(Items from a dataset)
......

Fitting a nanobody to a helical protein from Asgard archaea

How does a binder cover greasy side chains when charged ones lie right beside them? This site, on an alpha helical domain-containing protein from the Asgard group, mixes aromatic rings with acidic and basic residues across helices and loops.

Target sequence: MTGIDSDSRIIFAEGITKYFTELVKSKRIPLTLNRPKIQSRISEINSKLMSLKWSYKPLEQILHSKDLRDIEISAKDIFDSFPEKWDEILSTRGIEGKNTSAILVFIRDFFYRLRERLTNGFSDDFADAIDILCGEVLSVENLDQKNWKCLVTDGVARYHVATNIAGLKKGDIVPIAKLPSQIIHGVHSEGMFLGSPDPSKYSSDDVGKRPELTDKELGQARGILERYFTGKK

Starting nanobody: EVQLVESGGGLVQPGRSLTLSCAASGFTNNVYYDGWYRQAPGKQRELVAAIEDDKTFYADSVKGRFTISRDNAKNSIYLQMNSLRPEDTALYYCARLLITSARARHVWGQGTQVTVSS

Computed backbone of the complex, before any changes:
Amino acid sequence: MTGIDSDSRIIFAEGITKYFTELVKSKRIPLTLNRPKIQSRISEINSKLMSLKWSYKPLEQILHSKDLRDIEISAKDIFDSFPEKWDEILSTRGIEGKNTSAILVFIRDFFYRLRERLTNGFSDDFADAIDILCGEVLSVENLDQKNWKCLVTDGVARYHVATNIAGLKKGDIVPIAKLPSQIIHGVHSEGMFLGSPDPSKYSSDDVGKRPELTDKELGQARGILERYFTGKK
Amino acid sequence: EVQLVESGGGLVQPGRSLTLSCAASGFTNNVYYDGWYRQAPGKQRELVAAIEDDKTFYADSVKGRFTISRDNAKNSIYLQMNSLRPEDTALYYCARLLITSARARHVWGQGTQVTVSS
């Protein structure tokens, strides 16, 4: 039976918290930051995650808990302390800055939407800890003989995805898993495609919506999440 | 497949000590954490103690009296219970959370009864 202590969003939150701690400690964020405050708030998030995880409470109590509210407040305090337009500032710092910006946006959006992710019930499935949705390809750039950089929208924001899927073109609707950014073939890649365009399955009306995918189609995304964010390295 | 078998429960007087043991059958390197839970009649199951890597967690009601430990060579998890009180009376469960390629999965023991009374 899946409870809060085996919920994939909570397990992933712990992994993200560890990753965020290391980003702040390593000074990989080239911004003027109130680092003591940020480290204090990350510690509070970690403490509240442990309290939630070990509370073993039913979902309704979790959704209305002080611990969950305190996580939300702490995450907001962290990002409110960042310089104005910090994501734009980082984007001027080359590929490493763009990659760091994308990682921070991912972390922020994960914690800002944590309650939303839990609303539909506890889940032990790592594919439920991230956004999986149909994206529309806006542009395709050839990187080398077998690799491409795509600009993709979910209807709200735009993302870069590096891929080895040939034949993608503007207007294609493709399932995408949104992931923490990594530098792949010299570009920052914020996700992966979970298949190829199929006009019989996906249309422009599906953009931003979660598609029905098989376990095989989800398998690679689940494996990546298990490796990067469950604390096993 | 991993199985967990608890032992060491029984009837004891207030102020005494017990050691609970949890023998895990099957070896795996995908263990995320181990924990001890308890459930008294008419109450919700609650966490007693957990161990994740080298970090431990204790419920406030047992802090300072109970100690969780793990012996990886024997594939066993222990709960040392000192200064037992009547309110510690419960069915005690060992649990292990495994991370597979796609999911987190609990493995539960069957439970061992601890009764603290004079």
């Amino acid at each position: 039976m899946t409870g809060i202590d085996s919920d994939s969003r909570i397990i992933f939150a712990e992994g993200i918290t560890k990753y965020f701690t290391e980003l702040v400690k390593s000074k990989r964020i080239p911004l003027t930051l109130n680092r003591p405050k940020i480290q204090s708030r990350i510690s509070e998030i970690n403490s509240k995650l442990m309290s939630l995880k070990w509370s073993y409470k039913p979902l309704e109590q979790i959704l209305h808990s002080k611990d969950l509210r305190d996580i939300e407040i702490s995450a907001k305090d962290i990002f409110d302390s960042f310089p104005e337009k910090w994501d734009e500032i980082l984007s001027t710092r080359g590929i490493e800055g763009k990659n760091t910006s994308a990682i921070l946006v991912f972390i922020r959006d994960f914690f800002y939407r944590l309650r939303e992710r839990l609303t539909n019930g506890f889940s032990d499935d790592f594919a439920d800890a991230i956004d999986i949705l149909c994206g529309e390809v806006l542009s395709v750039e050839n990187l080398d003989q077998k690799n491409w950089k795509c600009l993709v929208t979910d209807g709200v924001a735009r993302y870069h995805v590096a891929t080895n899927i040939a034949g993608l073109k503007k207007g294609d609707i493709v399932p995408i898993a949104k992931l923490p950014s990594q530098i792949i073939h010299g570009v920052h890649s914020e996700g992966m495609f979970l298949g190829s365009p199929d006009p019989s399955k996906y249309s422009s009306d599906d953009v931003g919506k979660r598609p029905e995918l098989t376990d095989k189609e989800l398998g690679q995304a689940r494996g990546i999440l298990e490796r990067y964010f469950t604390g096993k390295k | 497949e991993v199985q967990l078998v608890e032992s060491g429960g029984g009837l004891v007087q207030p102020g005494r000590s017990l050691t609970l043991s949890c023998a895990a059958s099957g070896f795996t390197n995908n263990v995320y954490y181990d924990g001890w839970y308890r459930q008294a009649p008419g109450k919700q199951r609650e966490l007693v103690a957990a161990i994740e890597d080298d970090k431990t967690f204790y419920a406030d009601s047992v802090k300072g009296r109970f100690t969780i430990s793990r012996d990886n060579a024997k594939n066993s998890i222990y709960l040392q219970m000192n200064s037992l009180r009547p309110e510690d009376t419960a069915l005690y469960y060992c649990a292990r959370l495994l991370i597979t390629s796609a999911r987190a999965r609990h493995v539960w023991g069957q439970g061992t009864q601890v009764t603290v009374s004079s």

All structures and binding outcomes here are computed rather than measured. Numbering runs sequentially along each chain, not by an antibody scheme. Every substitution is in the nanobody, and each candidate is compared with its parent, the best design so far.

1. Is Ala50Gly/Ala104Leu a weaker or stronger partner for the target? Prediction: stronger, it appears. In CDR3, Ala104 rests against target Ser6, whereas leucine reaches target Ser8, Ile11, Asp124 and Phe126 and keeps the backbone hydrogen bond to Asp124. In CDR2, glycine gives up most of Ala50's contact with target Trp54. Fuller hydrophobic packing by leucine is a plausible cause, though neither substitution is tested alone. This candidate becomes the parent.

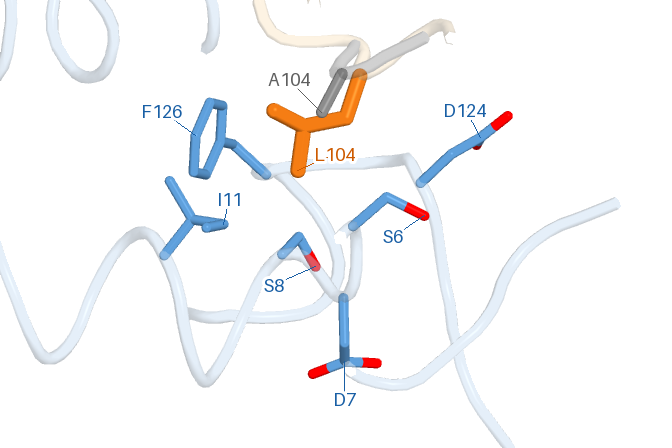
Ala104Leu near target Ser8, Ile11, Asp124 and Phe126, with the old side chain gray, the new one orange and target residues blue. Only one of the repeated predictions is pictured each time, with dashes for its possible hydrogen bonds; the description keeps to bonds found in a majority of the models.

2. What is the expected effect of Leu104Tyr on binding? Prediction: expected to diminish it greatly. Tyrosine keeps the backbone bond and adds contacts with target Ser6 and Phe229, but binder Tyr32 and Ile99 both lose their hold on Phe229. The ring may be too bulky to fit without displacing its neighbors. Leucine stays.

......

Exercise requirements: The required output is a copy of each line in the records where the string "sequence" occurs.

Completed exercise:
Target sequence: MTGIDSDSRIIFAEGITKYFTELVKSKRIPLTLNRPKIQSRISEINSKLMSLKWSYKPLEQILHSKDLRDIEISAKDIFDSFPEKWDEILSTRGIEGKNTSAILVFIRDFFYRLRERLTNGFSDDFADAIDILCGEVLSVENLDQKNWKCLVTDGVARYHVATNIAGLKKGDIVPIAKLPSQIIHGVHSEGMFLGSPDPSKYSSDDVGKRPELTDKELGQARGILERYFTGKK
Amino acid sequence: MTGIDSDSRIIFAEGITKYFTELVKSKRIPLTLNRPKIQSRISEINSKLMSLKWSYKPLEQILHSKDLRDIEISAKDIFDSFPEKWDEILSTRGIEGKNTSAILVFIRDFFYRLRERLTNGFSDDFADAIDILCGEVLSVENLDQKNWKCLVTDGVARYHVATNIAGLKKGDIVPIAKLPSQIIHGVHSEGMFLGSPDPSKYSSDDVGKRPELTDKELGQARGILERYFTGKK
Amino acid sequence: EVQLVESGGGLVQPGRSLTLSCAASGFTNNVYYDGWYRQAPGKQRELVAAIEDDKTFYADSVKGRFTISRDNAKNSIYLQMNSLRPEDTALYYCARLLITSARARHVWGQGTQVTVSS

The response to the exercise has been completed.